Conservation Agriculture Systems Innovation
University of California
Conservation Agriculture Systems Innovation

CT innovators

Mike Vereschagin - 2016

In 2005, the University of California, NRCS, and California Association of Resource Conservation District’s Conservation Tillage Workgroup, - which has now been expanded to the Conservation Agriculture Systems Innovation (CASI) Center, established the Conservation Tillage Farmer Innovator Award as a means for providing greater visibility to CT pioneers in California. The criteria for this award are – demonstrated innovation and leadership in the development, refinement and use of conservation agriculture systems within the California crop production environment. Nominations are received and carefully reviewed by a Workgroup panel and recipients are announced in our annual meeting.

Mike Vereschagin
Mike Vereschagin
This year’s Conservation Agriculture Farmer Innovator Award recipient is Mike Vereschagin. 

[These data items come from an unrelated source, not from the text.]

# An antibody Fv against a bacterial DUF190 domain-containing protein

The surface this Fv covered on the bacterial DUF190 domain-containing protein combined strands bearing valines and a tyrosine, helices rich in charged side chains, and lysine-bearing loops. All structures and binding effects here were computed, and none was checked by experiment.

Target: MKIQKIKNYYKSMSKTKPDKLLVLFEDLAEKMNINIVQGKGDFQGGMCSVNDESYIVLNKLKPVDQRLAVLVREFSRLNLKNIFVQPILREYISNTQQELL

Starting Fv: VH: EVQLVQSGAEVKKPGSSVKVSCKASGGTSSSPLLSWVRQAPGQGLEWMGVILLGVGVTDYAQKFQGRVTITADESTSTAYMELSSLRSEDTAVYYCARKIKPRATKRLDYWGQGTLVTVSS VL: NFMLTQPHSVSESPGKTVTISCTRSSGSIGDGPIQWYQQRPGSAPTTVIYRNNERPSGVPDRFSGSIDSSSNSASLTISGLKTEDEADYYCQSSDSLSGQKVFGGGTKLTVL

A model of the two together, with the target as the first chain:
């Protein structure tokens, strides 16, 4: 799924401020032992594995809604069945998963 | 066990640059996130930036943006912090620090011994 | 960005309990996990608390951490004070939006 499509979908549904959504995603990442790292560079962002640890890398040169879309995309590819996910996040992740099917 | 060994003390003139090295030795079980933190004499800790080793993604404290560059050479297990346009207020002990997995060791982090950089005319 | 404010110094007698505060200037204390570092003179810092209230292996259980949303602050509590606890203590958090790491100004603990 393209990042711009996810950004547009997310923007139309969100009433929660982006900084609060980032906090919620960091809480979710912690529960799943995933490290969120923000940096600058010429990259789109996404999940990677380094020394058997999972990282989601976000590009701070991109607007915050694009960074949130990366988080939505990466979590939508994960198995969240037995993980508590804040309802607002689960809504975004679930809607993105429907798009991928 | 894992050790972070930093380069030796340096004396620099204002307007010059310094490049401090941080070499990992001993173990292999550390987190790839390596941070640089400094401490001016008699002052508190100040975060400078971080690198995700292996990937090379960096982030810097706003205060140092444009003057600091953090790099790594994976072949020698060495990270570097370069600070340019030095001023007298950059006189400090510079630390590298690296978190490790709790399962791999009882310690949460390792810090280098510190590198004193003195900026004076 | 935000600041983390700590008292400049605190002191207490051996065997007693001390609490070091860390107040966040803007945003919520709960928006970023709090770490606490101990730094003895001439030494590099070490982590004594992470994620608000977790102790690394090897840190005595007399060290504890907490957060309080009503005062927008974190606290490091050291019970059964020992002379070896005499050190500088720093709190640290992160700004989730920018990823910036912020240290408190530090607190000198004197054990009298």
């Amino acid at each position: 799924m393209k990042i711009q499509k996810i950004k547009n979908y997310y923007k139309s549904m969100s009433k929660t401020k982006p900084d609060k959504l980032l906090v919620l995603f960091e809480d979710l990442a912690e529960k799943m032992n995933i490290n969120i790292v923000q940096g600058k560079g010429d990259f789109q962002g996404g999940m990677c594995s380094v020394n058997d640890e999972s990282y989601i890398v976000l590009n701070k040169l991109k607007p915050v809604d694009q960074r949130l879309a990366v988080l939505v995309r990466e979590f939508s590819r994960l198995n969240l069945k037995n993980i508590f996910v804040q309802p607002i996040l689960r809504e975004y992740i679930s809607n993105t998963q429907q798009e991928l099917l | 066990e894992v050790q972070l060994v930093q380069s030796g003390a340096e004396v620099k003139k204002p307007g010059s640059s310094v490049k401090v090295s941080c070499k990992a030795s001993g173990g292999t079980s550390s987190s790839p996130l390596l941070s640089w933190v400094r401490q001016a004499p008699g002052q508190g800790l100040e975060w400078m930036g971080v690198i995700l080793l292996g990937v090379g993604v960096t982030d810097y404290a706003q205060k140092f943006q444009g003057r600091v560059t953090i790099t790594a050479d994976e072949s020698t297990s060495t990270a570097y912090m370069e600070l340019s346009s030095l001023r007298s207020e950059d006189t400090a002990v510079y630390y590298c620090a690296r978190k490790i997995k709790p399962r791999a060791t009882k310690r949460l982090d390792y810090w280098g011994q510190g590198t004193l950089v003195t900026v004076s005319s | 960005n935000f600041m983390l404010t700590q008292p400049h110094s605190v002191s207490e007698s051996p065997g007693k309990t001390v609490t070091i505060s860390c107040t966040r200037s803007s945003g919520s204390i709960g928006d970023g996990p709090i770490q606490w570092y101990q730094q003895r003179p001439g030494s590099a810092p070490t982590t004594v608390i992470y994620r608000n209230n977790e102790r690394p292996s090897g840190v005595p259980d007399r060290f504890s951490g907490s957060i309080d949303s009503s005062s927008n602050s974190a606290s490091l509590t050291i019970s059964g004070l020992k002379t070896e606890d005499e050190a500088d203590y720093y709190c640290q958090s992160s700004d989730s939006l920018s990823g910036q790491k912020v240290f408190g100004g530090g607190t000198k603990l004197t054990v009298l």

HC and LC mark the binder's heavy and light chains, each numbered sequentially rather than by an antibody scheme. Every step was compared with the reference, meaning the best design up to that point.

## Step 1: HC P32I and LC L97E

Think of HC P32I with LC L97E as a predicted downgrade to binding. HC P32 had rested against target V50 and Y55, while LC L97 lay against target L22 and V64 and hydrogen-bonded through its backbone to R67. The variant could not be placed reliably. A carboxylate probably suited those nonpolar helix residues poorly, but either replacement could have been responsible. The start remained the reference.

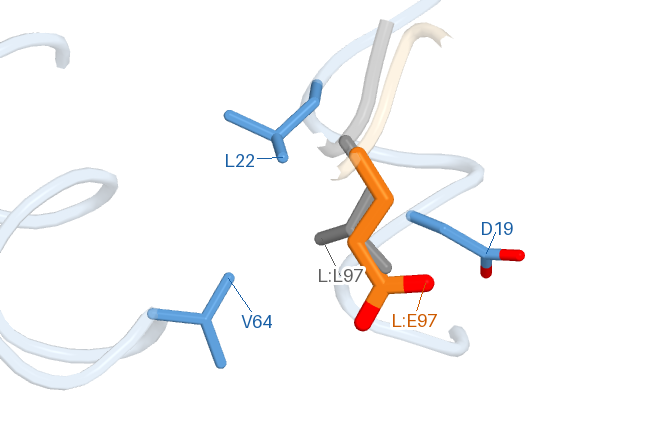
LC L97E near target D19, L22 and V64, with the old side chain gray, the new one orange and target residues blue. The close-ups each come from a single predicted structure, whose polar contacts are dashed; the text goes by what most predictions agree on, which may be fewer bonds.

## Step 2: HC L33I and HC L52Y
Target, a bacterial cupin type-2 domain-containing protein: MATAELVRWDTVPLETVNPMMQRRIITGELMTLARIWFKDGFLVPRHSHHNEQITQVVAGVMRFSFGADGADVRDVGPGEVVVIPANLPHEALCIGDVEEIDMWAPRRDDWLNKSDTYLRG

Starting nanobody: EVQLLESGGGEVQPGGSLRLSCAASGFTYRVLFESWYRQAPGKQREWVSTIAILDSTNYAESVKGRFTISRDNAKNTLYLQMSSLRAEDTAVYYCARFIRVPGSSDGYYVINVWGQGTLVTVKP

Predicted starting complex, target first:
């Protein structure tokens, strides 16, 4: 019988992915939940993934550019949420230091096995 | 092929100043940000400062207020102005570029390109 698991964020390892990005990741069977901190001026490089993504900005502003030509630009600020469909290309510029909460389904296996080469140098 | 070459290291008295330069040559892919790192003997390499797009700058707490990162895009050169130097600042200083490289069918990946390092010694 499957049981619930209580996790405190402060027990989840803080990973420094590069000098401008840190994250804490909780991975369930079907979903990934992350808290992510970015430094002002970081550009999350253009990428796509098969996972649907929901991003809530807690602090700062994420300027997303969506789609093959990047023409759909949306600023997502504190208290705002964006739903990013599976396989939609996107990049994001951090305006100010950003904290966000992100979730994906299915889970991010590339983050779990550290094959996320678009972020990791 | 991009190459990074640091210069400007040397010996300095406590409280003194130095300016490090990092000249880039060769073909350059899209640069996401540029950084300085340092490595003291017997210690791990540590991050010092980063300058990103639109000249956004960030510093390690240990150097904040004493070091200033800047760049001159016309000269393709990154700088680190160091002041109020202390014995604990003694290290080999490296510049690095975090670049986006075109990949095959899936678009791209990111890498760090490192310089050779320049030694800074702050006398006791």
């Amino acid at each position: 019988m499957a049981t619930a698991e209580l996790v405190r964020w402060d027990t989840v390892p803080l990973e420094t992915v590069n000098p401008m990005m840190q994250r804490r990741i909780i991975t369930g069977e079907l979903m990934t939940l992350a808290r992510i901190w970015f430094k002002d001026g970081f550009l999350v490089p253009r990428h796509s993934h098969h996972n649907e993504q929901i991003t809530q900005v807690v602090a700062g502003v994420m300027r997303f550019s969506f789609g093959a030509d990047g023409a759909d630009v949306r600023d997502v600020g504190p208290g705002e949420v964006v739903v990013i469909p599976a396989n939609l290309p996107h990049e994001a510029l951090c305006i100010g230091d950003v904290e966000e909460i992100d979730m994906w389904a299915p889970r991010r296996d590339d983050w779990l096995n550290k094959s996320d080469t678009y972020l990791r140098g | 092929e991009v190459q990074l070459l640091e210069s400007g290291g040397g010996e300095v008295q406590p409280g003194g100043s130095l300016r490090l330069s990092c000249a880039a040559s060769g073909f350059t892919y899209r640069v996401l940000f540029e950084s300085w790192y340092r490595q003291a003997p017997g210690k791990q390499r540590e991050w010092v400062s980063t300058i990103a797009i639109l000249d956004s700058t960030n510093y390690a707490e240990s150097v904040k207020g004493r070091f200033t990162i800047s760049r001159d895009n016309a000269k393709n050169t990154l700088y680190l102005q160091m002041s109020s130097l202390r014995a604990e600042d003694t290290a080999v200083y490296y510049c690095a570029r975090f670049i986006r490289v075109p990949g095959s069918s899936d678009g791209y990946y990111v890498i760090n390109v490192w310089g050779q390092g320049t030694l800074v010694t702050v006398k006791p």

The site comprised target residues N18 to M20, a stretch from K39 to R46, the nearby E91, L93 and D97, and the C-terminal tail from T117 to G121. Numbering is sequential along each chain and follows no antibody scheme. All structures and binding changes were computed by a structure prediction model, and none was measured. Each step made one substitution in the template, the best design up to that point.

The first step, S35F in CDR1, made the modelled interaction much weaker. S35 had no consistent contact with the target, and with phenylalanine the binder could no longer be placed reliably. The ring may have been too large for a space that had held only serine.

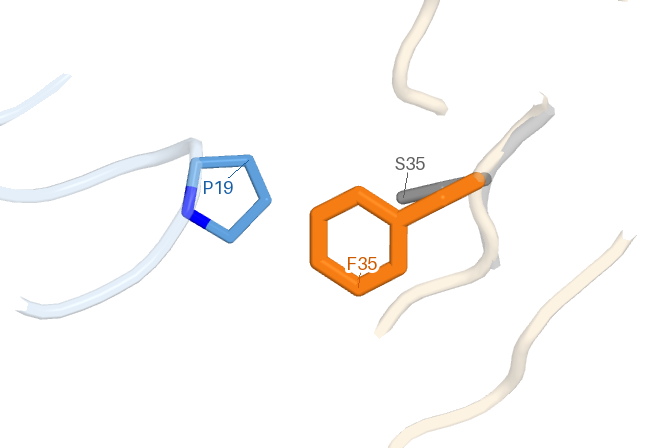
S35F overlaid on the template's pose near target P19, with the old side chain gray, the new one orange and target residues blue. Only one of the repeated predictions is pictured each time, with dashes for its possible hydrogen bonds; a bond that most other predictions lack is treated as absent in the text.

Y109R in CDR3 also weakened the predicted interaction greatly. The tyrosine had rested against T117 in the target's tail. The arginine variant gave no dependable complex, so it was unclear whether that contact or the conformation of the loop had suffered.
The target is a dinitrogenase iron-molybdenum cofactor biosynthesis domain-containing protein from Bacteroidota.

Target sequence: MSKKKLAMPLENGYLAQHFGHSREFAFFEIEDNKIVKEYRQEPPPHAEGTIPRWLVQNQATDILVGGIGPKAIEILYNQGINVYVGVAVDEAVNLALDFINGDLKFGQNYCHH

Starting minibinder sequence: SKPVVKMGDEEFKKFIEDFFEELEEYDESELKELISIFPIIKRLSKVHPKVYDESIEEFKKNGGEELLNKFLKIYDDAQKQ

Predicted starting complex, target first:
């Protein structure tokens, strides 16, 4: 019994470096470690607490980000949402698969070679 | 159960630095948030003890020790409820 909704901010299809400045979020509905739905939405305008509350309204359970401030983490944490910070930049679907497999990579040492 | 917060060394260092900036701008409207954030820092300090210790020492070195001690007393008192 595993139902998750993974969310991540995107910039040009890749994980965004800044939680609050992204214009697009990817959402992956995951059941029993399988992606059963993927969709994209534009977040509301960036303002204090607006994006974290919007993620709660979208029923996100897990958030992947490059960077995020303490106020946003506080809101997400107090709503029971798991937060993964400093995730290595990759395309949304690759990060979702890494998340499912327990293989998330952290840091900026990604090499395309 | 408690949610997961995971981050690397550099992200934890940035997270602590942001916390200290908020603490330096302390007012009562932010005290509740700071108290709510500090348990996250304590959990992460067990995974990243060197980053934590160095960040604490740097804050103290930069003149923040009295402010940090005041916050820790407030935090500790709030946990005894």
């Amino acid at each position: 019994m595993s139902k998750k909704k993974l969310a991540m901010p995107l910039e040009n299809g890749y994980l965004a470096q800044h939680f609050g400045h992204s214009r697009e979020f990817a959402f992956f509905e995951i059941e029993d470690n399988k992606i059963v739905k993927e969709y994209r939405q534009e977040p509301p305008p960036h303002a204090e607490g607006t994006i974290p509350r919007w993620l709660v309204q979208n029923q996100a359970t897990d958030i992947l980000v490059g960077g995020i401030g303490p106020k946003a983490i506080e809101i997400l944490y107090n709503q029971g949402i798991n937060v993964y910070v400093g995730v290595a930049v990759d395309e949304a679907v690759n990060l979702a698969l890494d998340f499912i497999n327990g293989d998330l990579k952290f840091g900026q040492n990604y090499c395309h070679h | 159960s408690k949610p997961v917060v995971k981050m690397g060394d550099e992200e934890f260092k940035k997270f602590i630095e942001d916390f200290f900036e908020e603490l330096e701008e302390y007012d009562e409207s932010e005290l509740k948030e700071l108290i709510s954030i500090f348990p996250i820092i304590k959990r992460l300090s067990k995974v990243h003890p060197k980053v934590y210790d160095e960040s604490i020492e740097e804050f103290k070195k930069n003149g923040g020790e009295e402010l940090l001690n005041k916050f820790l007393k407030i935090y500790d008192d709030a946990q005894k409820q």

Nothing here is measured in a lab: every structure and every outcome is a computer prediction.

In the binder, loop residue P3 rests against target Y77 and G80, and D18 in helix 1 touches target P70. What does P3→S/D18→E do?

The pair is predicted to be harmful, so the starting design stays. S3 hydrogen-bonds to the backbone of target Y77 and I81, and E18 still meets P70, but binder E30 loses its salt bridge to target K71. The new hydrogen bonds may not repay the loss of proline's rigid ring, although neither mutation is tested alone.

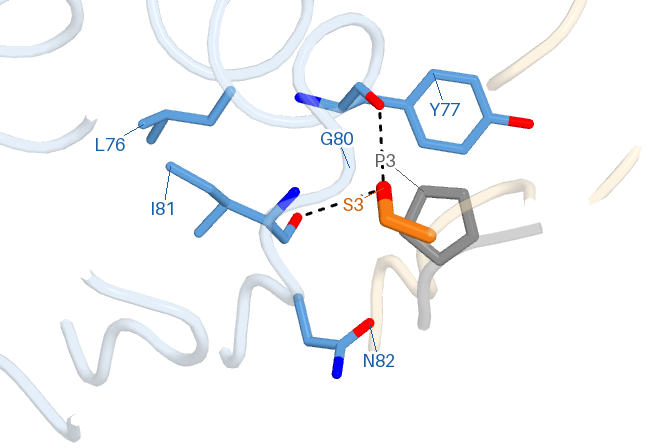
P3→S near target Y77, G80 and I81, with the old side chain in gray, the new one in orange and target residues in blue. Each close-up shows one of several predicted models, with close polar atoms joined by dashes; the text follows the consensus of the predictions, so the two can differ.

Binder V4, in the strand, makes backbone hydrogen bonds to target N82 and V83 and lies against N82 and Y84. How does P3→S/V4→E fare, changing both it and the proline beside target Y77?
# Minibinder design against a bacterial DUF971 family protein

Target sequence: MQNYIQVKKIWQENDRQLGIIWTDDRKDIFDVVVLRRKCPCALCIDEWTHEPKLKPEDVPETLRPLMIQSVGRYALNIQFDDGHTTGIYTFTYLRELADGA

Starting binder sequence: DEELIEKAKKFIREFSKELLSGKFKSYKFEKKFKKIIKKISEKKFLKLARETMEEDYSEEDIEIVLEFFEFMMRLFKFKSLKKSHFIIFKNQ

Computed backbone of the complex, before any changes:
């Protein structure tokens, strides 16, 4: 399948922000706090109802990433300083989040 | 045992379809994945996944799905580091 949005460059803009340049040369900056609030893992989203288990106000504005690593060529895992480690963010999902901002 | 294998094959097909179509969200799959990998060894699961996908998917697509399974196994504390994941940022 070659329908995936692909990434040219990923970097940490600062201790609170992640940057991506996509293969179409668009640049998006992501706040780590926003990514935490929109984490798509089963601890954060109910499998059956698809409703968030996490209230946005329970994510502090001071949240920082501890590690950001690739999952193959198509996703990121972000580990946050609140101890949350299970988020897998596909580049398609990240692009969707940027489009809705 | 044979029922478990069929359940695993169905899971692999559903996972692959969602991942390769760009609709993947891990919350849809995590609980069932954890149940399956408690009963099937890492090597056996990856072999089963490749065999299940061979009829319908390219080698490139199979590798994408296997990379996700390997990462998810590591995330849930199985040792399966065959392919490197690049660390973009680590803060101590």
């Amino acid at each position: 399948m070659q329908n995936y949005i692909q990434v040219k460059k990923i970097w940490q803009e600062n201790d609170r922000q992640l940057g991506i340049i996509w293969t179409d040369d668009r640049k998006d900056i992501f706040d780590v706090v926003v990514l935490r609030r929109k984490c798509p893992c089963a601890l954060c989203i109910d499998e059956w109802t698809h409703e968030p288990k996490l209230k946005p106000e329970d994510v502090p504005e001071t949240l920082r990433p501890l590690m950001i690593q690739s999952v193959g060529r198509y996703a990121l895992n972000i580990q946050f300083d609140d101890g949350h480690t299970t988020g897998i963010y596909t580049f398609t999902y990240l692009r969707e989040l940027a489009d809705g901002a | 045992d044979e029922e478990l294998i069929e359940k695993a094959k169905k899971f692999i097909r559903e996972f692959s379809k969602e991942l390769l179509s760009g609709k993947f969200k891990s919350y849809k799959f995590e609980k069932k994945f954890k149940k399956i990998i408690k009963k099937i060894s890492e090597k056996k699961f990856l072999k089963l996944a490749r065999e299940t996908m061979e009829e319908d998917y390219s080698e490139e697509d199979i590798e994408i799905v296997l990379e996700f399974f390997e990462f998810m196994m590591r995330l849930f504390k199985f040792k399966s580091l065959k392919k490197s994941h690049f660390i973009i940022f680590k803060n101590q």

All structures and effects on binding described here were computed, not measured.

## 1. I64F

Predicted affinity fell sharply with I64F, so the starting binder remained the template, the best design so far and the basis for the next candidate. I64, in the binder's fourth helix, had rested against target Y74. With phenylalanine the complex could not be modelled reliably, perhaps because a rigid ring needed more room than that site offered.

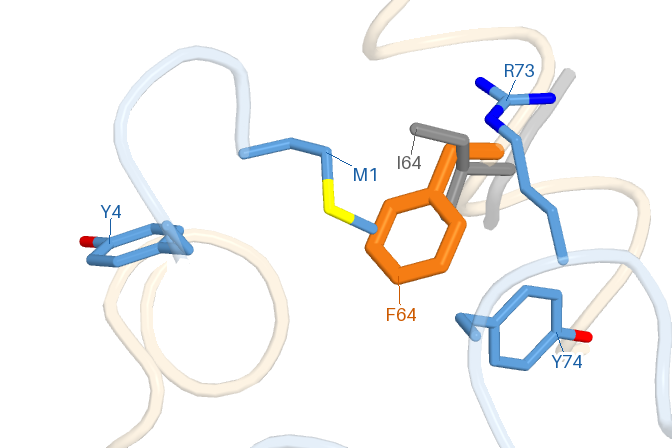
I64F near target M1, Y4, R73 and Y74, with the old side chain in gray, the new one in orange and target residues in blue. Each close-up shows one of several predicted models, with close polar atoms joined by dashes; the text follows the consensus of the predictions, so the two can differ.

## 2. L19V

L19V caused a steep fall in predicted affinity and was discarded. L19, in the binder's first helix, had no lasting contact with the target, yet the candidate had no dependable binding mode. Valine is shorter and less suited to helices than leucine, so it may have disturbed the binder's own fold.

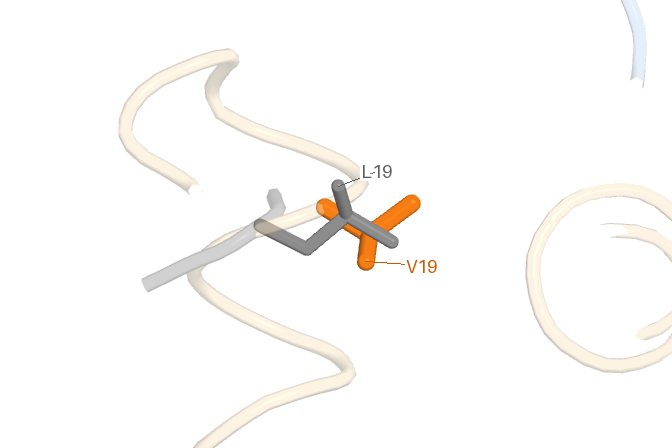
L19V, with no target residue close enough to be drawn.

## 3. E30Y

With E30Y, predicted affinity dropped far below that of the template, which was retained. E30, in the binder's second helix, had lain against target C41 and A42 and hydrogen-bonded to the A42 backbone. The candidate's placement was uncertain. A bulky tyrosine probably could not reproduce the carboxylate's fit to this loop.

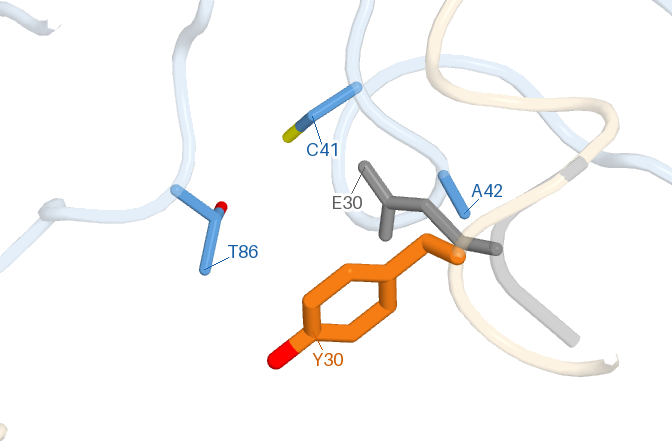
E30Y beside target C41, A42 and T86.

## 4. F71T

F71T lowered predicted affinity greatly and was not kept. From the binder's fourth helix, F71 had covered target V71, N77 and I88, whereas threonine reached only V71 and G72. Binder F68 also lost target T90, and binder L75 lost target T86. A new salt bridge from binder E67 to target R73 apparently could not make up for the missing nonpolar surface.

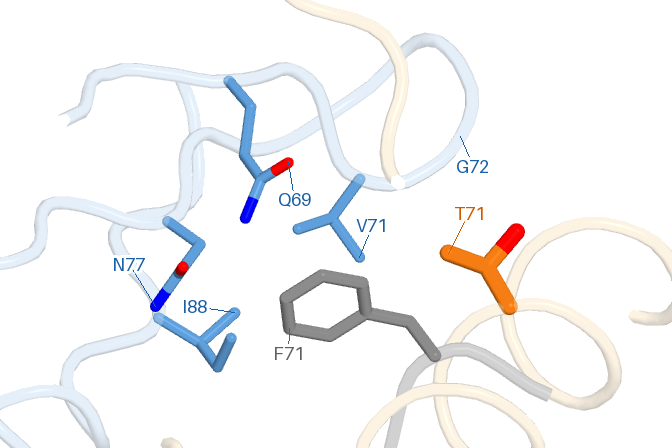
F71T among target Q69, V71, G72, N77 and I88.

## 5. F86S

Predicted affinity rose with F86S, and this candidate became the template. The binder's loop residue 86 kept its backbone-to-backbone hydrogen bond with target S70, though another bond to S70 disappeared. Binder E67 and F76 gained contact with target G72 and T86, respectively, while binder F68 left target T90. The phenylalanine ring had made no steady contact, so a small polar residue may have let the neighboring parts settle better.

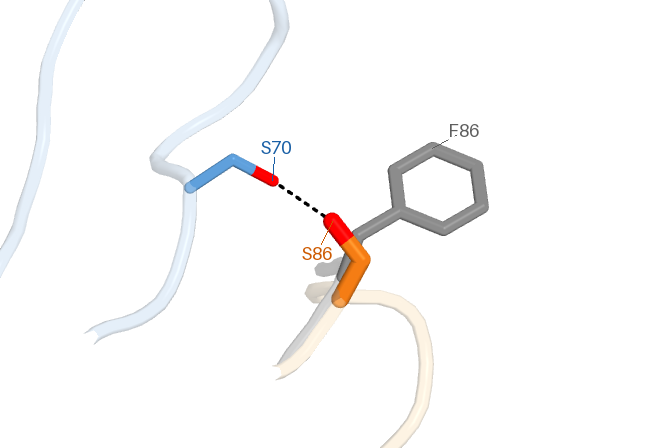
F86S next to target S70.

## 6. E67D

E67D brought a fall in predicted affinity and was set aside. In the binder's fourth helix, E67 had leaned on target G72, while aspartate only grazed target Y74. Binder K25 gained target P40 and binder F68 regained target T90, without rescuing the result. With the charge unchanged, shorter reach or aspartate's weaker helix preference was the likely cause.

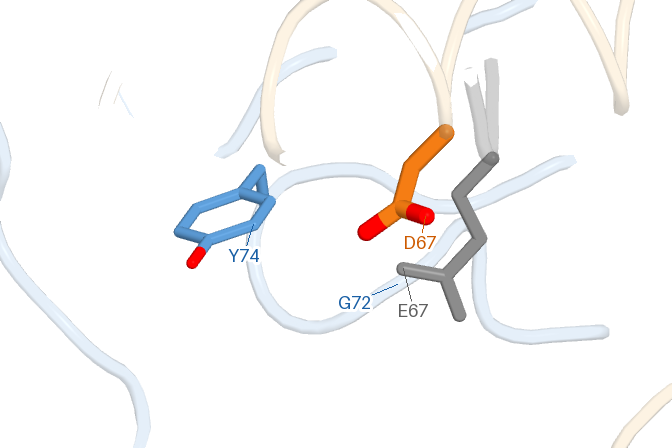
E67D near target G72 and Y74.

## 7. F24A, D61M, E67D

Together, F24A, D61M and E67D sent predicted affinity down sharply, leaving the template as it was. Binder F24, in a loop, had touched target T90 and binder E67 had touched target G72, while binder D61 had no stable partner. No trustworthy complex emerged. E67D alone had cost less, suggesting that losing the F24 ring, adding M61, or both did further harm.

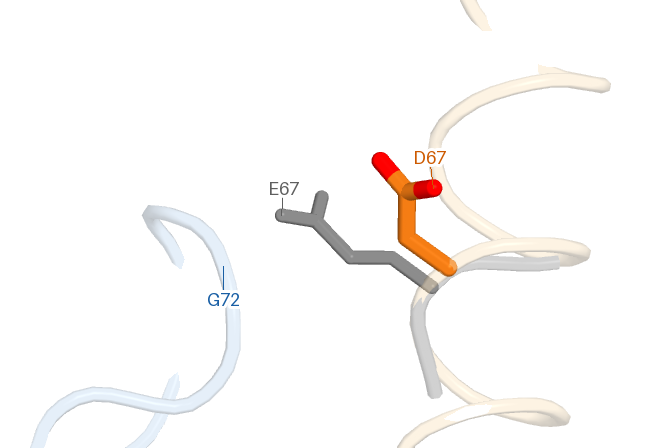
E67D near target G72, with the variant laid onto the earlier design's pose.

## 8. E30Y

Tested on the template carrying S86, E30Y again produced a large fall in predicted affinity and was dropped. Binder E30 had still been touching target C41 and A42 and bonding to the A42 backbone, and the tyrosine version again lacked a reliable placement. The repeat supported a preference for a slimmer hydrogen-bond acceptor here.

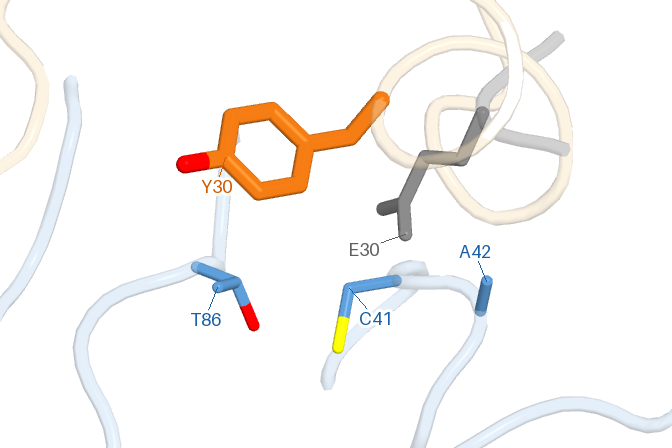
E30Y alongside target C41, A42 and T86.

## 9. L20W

Mike Vereschagin is a fourth-generation Glenn County farmer who produces a variety of crops including dried plums, almonds, and olives on more than 1,700 acres near Orland. He is active in Farm Bureau and has taken on many other local leadership roles to promote agriculture, innovation, and sustainability for future generations and our natural resources. Over the years, has also been working very closely with local NRCS and RCD partners to develop comprehensive conservation plans for his entire farm. 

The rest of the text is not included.